**RECORDS SUPPLIED**:
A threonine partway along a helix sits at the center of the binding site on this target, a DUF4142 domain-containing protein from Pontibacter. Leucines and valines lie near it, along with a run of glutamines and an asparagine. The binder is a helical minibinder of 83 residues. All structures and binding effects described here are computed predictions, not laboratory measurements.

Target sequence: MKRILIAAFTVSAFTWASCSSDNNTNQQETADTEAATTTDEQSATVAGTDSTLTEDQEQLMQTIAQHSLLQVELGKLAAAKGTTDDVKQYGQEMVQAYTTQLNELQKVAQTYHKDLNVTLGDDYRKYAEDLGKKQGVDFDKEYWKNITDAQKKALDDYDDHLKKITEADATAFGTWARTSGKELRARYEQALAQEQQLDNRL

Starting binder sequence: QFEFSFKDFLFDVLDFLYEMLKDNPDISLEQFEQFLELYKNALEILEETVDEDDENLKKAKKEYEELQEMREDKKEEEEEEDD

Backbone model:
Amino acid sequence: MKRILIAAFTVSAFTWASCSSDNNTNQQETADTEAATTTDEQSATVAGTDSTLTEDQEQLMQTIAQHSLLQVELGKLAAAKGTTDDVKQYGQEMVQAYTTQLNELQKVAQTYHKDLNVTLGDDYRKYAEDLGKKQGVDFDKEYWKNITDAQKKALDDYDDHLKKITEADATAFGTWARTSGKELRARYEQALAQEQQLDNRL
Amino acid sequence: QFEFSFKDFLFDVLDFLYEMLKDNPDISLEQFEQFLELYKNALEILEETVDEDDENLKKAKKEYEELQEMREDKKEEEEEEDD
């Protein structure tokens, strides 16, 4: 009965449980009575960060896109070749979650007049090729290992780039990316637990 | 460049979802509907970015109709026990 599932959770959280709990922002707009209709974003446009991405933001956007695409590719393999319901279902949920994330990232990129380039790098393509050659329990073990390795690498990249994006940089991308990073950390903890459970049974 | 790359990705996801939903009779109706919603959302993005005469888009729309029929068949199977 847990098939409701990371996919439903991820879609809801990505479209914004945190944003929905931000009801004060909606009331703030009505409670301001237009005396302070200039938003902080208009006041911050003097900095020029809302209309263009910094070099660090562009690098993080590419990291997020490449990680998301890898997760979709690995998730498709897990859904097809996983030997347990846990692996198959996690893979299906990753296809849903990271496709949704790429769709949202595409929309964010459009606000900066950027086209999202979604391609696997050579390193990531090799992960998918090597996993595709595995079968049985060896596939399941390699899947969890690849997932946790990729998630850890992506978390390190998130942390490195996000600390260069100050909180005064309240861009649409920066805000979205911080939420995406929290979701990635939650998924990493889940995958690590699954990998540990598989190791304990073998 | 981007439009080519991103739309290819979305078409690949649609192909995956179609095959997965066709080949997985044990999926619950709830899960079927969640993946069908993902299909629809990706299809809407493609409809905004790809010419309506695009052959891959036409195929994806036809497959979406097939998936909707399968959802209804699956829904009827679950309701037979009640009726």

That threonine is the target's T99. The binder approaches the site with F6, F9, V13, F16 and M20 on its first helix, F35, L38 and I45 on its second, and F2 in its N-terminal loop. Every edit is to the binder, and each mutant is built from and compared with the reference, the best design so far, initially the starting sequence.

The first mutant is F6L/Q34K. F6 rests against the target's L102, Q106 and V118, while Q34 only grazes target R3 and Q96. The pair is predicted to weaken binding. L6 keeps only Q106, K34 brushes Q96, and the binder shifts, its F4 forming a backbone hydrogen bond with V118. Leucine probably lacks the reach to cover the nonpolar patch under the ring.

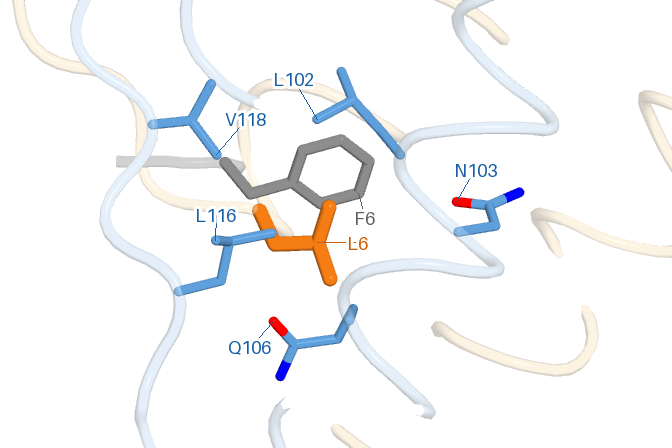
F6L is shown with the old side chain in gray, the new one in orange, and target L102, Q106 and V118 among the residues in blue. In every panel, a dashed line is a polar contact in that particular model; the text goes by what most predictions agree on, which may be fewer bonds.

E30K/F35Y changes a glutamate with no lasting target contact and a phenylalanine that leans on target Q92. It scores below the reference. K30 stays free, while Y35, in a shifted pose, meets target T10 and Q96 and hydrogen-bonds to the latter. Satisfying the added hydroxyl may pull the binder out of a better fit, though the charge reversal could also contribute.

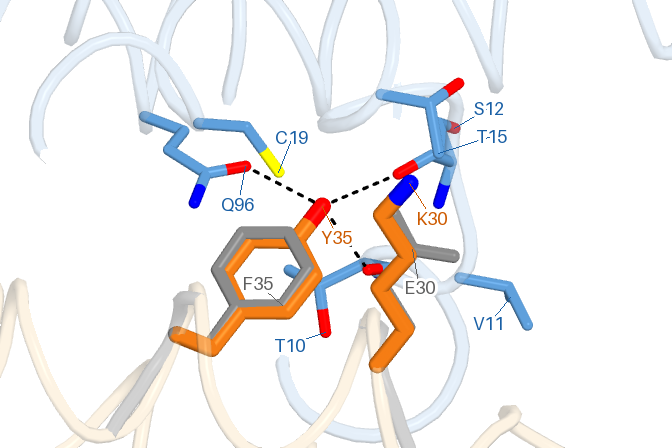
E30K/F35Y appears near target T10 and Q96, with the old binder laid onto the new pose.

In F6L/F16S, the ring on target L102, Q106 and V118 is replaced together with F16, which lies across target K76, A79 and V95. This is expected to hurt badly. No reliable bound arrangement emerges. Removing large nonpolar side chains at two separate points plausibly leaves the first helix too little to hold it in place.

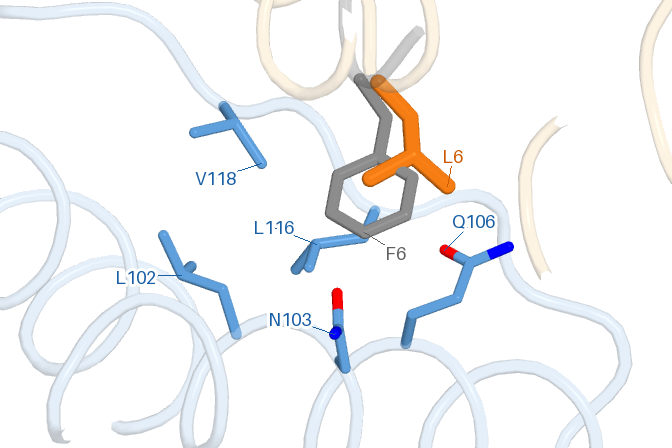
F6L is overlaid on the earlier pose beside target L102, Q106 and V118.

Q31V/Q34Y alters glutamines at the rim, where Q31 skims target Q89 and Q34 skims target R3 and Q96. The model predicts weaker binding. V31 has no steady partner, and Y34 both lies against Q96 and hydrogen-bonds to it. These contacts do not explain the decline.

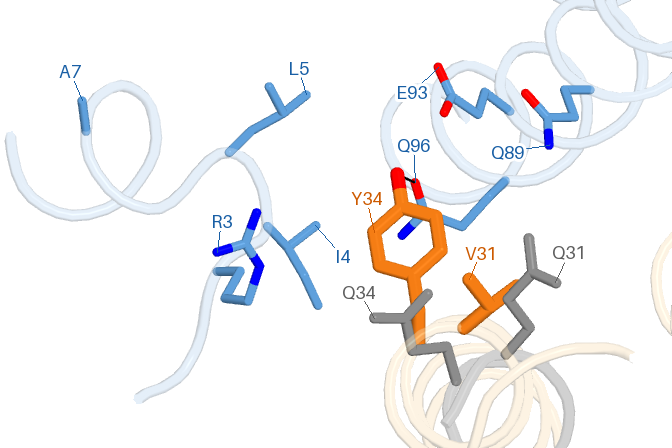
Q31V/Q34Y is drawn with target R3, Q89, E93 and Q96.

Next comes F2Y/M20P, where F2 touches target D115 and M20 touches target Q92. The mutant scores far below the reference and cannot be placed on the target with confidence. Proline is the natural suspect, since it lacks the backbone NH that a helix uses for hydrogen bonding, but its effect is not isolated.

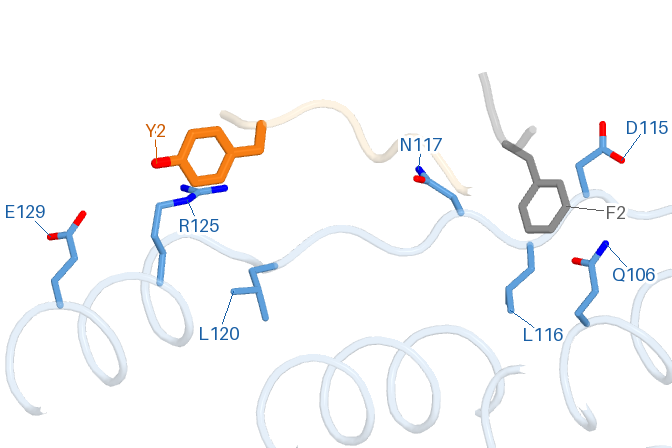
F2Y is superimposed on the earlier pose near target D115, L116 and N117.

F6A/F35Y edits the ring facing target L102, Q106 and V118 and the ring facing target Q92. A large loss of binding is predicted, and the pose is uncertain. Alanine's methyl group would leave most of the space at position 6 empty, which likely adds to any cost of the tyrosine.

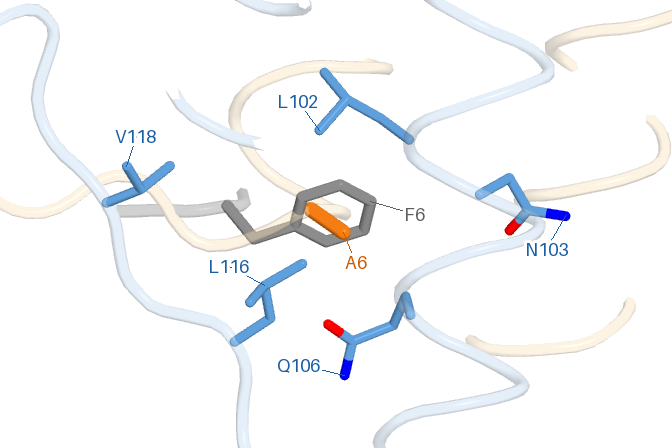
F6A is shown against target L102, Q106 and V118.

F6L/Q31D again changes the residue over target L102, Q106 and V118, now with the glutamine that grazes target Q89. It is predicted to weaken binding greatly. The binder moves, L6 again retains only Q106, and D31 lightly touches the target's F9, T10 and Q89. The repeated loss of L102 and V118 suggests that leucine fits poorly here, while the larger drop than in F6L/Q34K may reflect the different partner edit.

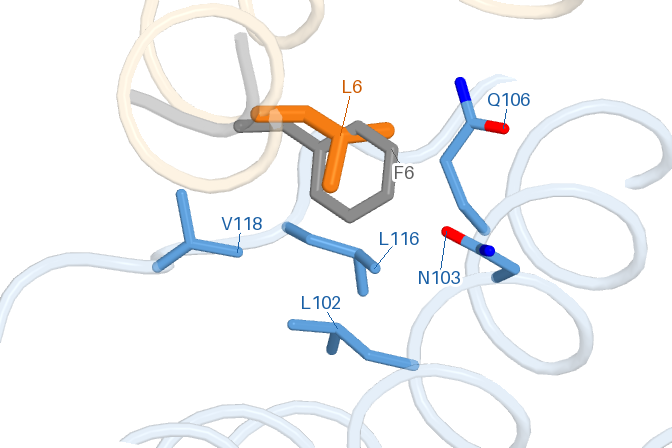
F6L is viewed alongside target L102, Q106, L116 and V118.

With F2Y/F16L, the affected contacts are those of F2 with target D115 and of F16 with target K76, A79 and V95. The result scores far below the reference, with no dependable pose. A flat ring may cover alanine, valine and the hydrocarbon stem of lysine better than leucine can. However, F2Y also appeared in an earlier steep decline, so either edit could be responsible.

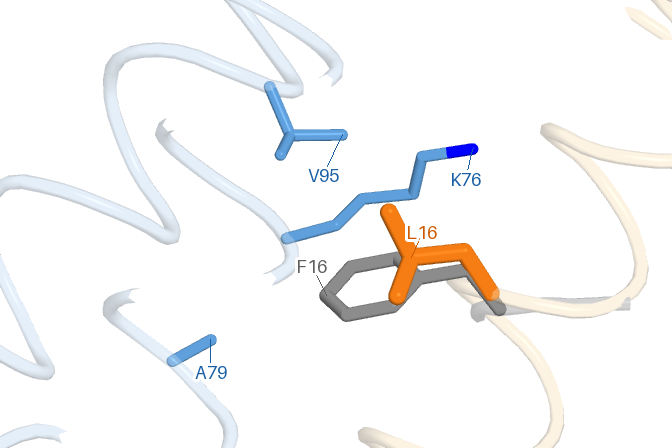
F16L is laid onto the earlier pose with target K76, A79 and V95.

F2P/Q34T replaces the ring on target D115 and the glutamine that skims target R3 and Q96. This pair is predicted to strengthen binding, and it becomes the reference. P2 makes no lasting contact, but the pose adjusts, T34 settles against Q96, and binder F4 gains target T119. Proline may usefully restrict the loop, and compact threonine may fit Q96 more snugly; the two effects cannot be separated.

**PROBLEM TO WORK ON**:
Print nothing except the lines above from the one containing "Next comes F2Y/M20P, where" down to the one containing "F16L is laid", both included, exactly as written and free of pictures.

**COMPLETED EXERCISE**:
Next comes F2Y/M20P, where F2 touches target D115 and M20 touches target Q92. The mutant scores far below the reference and cannot be placed on the target with confidence. Proline is the natural suspect, since it lacks the backbone NH that a helix uses for hydrogen bonding, but its effect is not isolated.

F2Y is superimposed on the earlier pose near target D115, L116 and N117.

F6A/F35Y edits the ring facing target L102, Q106 and V118 and the ring facing target Q92. A large loss of binding is predicted, and the pose is uncertain. Alanine's methyl group would leave most of the space at position 6 empty, which likely adds to any cost of the tyrosine.

F6A is shown against target L102, Q106 and V118.

F6L/Q31D again changes the residue over target L102, Q106 and V118, now with the glutamine that grazes target Q89. It is predicted to weaken binding greatly. The binder moves, L6 again retains only Q106, and D31 lightly touches the target's F9, T10 and Q89. The repeated loss of L102 and V118 suggests that leucine fits poorly here, while the larger drop than in F6L/Q34K may reflect the different partner edit.

F6L is viewed alongside target L102, Q106, L116 and V118.

With F2Y/F16L, the affected contacts are those of F2 with target D115 and of F16 with target K76, A79 and V95. The result scores far below the reference, with no dependable pose. A flat ring may cover alanine, valine and the hydrocarbon stem of lysine better than leucine can. However, F2Y also appeared in an earlier steep decline, so either edit could be responsible.

F16L is laid onto the earlier pose with target K76, A79 and V95.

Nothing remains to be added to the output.